Limits, early-season closing proposed to cut crab harvest

A limit to the number of female crabs commercial crabbers can harvest in the early fall and an early closure to the crabbing season will help restore the dangerously low population levels, state regulators said Monday.

The Maryland Department of Natural Resources proposed emergency regulations aimed at reducing the female blue crab harvest by 34 percent.

“We are moving forward with a package that is predictable, reliable and enforceable,” said Frank Dawson, DNR?s assistant secretary for aquatic resources.

Under the proposed regulations, bushel limits would be enforced from Sept. 1 to Oct. 22, and the crabbing season would close Oct. 23.

The limits vary and are based on the average number of bushels licensed crabbers caught between 2004 to 2007. For example, crabbers who typically caught more than 40 bushels in October would be limited to 50.

“These limits represent a substantive reduction,” said Lynn Fegley, a DNR fisheries biologist.

The regulations also prohibit recreational crabbing of female crabs.

Regulators had considered bushel limits throughout the season and size limits.

The proposal comes on the heels of the winter dredge survey, which found the crab population had dipped to 125 million, far short of the 200 million considered healthy.

If approved by the General Assembly?s Joint Committee on Administrative, Executive and Legislative Review, the emergency regulations could take effect

May 8.

In case the plan is rejected, state regulators proposed a backup plan that includes closing the season Oct. 1.
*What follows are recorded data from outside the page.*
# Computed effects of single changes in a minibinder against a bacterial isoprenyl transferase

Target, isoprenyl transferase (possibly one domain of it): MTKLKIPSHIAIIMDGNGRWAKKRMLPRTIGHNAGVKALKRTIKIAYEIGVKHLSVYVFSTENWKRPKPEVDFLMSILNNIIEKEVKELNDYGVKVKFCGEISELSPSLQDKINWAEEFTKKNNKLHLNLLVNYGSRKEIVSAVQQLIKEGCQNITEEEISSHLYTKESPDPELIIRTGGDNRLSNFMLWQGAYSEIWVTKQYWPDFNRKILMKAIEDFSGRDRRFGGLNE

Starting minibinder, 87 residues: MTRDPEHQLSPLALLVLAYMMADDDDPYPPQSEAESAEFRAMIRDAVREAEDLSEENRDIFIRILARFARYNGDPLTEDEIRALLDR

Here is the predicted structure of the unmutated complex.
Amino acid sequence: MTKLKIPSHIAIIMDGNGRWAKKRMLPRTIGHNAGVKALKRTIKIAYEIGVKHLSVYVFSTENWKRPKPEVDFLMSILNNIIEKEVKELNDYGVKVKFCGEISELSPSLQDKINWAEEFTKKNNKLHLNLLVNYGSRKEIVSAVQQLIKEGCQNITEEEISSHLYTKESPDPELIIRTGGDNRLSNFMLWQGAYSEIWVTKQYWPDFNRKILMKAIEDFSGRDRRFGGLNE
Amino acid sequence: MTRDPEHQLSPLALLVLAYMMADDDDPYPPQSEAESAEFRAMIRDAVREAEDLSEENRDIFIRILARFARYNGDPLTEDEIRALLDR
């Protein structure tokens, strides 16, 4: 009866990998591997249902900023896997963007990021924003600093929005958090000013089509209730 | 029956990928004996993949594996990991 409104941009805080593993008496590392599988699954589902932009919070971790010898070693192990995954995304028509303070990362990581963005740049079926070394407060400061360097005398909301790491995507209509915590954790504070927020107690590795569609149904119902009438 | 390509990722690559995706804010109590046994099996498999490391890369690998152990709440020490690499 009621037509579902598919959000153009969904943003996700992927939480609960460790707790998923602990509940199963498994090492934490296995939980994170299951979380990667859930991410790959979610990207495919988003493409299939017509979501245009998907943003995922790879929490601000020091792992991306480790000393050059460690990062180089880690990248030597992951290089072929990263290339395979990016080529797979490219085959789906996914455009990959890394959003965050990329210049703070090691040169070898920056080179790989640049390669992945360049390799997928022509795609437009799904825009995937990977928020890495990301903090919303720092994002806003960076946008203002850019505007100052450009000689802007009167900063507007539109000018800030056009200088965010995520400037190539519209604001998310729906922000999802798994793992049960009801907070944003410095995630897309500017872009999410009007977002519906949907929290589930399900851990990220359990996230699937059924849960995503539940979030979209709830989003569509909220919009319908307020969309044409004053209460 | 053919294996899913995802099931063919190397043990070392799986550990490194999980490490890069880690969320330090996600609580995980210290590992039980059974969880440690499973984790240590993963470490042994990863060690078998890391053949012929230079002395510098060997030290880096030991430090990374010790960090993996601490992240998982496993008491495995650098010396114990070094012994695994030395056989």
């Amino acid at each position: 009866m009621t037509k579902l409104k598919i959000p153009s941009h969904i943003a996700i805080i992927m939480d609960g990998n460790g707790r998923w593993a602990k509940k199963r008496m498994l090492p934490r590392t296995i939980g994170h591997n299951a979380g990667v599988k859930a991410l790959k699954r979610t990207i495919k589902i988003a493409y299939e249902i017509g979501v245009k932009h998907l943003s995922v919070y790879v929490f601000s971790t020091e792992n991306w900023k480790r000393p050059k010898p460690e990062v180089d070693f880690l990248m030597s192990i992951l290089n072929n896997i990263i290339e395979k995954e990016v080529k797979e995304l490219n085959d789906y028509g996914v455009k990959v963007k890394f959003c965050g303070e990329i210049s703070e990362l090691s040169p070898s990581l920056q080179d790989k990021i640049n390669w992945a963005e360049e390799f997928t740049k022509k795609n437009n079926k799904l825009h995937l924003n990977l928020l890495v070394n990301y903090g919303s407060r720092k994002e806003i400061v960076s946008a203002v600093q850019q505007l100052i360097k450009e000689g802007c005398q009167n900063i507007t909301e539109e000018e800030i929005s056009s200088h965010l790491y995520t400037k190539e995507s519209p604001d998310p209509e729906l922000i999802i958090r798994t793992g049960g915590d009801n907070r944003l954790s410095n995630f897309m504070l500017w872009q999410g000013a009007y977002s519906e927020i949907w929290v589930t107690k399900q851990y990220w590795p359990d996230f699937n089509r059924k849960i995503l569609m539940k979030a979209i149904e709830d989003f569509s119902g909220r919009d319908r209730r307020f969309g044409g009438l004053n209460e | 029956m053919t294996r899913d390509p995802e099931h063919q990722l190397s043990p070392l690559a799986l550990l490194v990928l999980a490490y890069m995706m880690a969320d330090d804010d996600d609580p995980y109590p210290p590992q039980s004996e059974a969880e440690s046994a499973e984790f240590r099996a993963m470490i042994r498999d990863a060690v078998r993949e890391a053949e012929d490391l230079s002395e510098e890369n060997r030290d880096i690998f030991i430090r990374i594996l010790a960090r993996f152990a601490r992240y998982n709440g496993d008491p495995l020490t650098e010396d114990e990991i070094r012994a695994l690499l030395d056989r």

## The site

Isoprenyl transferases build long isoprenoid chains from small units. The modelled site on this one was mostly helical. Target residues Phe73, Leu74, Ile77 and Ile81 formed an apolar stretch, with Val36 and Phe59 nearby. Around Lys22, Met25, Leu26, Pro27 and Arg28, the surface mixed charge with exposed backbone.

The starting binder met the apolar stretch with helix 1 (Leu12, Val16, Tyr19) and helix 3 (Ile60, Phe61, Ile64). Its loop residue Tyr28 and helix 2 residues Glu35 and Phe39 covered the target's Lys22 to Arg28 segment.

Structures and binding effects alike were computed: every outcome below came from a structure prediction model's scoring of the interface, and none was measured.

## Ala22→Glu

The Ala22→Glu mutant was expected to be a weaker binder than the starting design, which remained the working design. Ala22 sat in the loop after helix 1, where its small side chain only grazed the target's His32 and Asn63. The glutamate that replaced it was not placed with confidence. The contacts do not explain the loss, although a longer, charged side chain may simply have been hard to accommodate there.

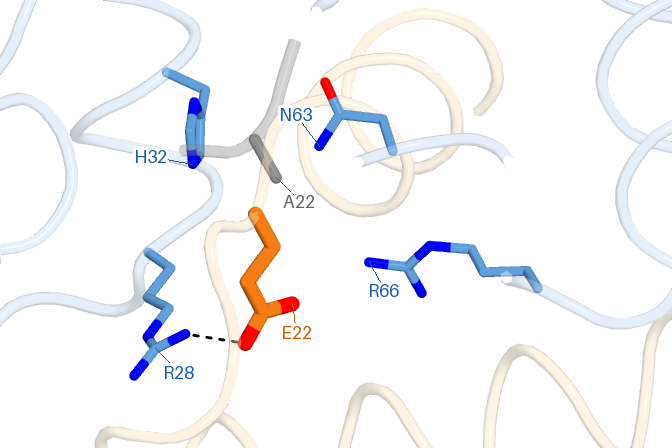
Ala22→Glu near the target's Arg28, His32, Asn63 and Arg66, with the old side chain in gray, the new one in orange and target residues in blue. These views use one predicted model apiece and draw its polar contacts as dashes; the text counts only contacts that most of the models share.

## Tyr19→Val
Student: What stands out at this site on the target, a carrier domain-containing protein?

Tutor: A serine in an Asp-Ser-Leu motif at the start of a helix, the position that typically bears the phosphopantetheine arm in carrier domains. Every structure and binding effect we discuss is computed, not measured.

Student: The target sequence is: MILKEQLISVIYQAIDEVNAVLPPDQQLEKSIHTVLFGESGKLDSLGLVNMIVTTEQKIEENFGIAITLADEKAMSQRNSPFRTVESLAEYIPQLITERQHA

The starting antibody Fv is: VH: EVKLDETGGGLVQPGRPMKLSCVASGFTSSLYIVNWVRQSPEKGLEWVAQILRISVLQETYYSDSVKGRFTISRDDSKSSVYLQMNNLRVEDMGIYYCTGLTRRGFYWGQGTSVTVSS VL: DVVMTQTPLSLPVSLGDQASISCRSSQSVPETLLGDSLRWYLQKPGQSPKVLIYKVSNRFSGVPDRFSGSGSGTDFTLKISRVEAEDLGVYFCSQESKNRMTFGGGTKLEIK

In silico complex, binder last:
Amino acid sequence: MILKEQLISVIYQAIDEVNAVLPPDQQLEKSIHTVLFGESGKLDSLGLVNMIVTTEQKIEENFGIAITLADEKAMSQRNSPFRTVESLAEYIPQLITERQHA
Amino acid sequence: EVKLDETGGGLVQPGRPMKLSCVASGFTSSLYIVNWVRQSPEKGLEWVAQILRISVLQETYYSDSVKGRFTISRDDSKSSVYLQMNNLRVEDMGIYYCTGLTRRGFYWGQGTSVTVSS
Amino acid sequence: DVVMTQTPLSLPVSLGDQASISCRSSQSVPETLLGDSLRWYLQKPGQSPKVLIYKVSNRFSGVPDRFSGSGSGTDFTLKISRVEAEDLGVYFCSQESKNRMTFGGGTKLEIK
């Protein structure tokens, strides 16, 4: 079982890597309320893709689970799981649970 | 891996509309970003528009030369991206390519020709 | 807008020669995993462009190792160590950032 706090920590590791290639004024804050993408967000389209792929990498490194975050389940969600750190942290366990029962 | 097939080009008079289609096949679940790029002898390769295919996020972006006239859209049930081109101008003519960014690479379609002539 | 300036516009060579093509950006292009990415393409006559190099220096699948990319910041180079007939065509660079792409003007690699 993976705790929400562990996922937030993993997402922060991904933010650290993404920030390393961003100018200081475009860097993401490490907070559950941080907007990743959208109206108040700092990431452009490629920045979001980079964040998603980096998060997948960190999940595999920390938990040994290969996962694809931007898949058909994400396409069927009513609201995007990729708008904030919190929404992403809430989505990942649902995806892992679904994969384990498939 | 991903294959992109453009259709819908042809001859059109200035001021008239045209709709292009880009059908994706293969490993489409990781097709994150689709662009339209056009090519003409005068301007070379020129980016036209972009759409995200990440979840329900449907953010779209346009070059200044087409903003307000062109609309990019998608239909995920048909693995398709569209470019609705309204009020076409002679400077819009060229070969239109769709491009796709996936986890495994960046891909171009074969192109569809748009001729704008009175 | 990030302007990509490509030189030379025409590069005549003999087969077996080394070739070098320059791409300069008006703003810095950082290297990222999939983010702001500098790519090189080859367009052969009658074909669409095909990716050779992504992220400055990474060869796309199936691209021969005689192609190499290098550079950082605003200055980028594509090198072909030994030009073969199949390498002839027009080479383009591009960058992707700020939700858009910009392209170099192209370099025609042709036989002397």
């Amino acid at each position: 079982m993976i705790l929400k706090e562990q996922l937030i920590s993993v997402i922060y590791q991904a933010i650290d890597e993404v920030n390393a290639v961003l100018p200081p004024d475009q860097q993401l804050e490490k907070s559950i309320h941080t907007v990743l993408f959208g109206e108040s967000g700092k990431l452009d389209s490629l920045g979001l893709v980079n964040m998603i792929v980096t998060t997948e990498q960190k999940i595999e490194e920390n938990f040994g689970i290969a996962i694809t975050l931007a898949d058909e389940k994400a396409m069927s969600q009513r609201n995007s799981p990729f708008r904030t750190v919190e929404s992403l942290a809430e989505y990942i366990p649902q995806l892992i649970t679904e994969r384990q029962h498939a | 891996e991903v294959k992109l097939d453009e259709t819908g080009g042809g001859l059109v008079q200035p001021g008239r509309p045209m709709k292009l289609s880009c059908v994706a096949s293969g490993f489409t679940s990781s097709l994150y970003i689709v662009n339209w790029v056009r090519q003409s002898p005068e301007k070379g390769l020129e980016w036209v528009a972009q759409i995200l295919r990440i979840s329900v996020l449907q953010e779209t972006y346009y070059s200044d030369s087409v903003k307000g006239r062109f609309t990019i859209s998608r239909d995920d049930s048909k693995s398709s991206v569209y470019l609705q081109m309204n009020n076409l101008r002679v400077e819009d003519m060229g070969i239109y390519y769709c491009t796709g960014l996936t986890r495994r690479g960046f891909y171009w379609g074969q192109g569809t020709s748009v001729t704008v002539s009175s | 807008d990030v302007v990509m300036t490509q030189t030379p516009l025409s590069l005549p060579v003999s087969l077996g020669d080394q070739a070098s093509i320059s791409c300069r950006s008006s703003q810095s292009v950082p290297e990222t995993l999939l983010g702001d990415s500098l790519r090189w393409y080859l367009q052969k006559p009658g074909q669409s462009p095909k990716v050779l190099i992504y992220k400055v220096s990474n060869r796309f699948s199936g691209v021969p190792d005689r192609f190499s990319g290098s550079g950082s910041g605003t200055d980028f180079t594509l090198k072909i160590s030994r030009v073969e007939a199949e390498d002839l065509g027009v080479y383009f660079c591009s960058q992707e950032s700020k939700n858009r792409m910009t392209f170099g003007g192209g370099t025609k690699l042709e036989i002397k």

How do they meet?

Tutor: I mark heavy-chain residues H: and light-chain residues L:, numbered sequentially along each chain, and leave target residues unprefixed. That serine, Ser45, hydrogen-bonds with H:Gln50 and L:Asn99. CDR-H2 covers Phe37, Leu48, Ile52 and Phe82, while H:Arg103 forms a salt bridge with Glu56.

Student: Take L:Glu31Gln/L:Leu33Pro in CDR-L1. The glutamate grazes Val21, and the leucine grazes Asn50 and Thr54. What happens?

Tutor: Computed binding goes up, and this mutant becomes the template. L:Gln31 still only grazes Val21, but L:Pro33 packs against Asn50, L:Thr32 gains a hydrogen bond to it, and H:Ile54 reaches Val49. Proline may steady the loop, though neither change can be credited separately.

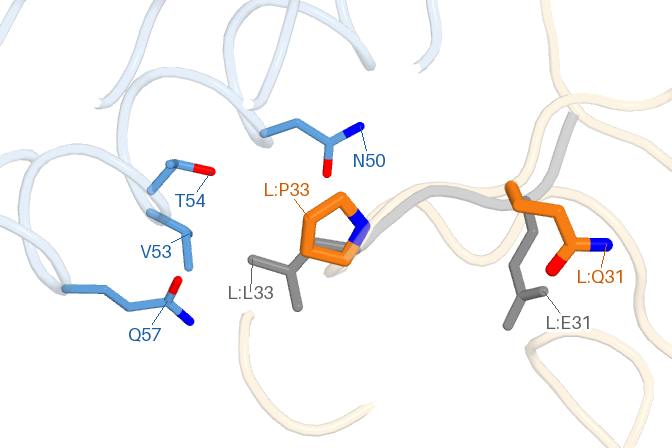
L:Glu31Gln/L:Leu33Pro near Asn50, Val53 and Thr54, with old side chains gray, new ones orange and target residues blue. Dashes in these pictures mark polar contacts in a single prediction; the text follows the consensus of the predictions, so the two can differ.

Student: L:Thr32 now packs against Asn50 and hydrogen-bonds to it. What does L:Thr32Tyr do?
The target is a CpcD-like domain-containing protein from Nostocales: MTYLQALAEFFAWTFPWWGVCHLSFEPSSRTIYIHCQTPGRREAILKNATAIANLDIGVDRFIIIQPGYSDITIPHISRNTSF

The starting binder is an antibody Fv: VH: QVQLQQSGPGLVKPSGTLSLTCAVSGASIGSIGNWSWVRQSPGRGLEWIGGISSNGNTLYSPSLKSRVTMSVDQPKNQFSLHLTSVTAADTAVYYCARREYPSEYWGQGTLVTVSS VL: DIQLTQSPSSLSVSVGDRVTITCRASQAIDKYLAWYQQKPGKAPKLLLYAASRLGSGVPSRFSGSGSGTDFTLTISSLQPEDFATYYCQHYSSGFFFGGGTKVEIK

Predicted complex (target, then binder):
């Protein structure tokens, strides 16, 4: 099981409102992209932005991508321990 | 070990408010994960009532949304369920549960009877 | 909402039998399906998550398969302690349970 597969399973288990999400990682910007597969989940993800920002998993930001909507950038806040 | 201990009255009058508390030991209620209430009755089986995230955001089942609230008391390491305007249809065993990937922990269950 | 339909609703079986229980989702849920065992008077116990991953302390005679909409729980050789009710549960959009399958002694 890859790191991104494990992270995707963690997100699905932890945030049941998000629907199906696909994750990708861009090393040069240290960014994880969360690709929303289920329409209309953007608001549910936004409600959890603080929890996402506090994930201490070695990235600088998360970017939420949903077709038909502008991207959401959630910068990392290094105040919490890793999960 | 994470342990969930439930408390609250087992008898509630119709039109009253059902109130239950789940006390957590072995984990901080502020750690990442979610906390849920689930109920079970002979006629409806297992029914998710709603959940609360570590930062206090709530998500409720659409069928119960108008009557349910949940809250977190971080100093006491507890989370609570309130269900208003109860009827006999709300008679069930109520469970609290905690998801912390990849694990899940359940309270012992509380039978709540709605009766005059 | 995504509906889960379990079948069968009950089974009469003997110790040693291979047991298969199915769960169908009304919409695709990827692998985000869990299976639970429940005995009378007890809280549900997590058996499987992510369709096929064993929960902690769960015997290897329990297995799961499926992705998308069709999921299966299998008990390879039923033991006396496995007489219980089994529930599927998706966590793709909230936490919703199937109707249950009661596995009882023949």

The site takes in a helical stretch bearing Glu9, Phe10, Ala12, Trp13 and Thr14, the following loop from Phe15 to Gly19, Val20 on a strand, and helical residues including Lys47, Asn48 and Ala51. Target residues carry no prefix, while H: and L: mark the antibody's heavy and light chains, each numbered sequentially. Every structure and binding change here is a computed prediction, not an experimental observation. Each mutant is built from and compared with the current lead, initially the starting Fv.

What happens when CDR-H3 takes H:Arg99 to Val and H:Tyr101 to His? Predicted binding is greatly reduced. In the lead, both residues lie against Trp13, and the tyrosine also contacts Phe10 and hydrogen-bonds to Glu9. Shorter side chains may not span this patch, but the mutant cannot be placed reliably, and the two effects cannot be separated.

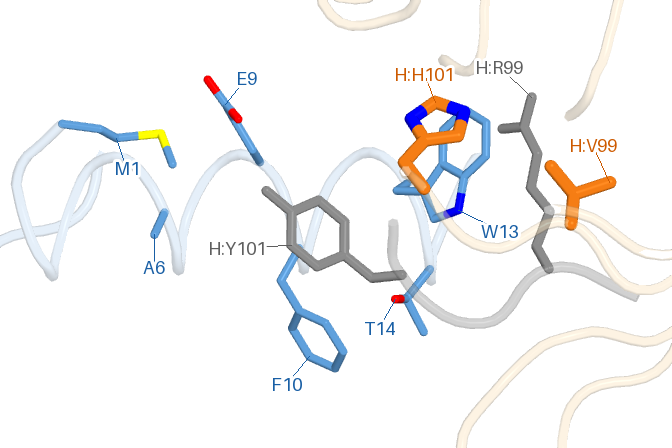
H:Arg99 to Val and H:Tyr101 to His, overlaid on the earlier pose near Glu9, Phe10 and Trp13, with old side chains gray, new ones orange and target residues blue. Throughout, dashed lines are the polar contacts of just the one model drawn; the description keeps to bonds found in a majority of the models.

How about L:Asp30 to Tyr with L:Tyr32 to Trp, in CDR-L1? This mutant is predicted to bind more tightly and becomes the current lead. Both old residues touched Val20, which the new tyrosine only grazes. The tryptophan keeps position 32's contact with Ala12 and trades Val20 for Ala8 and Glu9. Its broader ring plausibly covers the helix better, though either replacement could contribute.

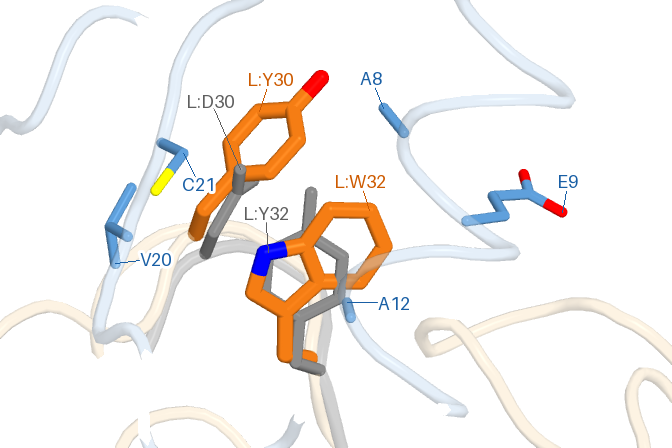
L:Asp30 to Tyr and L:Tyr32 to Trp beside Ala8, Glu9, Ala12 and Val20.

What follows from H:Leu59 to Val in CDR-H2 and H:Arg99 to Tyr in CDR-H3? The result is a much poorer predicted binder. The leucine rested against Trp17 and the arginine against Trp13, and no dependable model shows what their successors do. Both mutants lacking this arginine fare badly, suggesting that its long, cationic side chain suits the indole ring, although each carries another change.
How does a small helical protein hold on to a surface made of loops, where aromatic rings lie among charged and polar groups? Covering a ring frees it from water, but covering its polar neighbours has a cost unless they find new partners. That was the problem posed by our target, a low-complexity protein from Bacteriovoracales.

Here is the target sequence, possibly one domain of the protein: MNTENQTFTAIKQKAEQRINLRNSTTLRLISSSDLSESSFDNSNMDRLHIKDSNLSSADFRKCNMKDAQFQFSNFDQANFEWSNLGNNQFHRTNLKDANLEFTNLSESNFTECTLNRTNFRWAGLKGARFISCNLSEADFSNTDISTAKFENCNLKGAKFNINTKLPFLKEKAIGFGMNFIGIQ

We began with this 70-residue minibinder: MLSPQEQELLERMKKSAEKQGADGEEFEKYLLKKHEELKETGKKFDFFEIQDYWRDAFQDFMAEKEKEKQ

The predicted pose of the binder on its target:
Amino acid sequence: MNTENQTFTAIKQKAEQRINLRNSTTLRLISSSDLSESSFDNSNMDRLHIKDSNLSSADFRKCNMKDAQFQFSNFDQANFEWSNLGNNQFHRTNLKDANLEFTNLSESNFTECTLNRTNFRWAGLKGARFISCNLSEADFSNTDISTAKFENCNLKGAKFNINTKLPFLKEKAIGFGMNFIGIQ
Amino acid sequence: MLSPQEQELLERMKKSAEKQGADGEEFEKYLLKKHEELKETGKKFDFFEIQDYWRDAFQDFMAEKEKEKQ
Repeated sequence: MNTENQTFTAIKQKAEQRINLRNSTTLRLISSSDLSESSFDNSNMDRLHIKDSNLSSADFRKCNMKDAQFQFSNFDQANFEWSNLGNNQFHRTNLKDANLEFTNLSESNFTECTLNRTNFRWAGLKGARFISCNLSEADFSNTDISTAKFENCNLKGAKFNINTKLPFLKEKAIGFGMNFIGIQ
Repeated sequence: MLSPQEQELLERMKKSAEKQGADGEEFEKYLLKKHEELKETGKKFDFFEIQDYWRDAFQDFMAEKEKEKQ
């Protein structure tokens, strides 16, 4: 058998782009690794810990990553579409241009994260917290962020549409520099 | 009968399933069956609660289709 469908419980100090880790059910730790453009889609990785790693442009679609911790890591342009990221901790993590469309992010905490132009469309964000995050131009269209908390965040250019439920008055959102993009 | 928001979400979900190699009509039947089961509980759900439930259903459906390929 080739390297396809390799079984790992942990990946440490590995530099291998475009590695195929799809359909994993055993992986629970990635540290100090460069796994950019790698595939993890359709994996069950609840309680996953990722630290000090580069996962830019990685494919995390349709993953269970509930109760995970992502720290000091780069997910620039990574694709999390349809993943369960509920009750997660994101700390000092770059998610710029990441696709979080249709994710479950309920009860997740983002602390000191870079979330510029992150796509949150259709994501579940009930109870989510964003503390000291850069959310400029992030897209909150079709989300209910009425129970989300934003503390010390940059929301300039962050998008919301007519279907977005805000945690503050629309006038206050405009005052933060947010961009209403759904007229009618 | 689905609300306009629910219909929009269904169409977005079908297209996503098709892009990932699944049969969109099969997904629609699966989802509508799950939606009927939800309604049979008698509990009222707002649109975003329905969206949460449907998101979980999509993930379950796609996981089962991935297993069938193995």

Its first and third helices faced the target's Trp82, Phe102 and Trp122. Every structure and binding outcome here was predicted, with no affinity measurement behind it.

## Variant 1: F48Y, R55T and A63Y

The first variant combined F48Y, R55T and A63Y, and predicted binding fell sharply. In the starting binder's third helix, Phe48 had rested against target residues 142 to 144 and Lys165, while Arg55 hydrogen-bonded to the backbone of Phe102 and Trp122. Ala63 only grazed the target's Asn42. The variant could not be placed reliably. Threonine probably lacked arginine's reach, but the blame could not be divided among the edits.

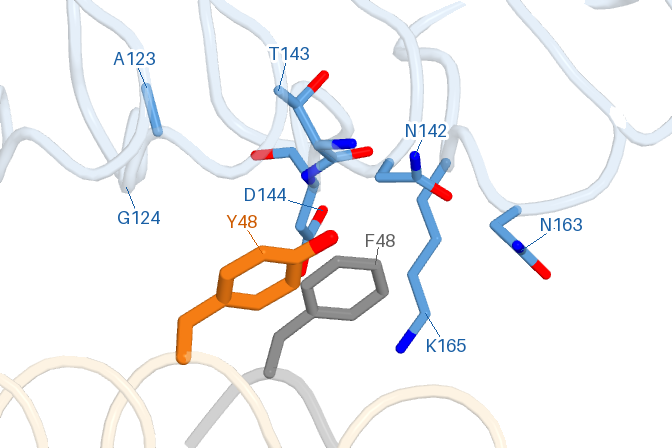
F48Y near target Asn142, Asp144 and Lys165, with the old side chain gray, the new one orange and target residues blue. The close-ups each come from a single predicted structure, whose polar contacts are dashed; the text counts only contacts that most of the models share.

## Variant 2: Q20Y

Emergency regulations are rare, because watermen plan well ahead for the season and rely on the predictability of the regulations, said Tom Miller, a professor of fisheries science at the University of Maryland Center for Environmental Science?s Chesapeake Biological Laboratory in Solomons.

Crabbers have taken issue with strict restrictions, saying they will put many out of business.

Enforcing limits during September and October, when most of the catch occurs, and not pushing limits during other months is the best way to maximize the impact of the restrictions but ease the sting on watermen, Miller said.

“It is the most direct way to ensure compliance in the time frame they have,” he said.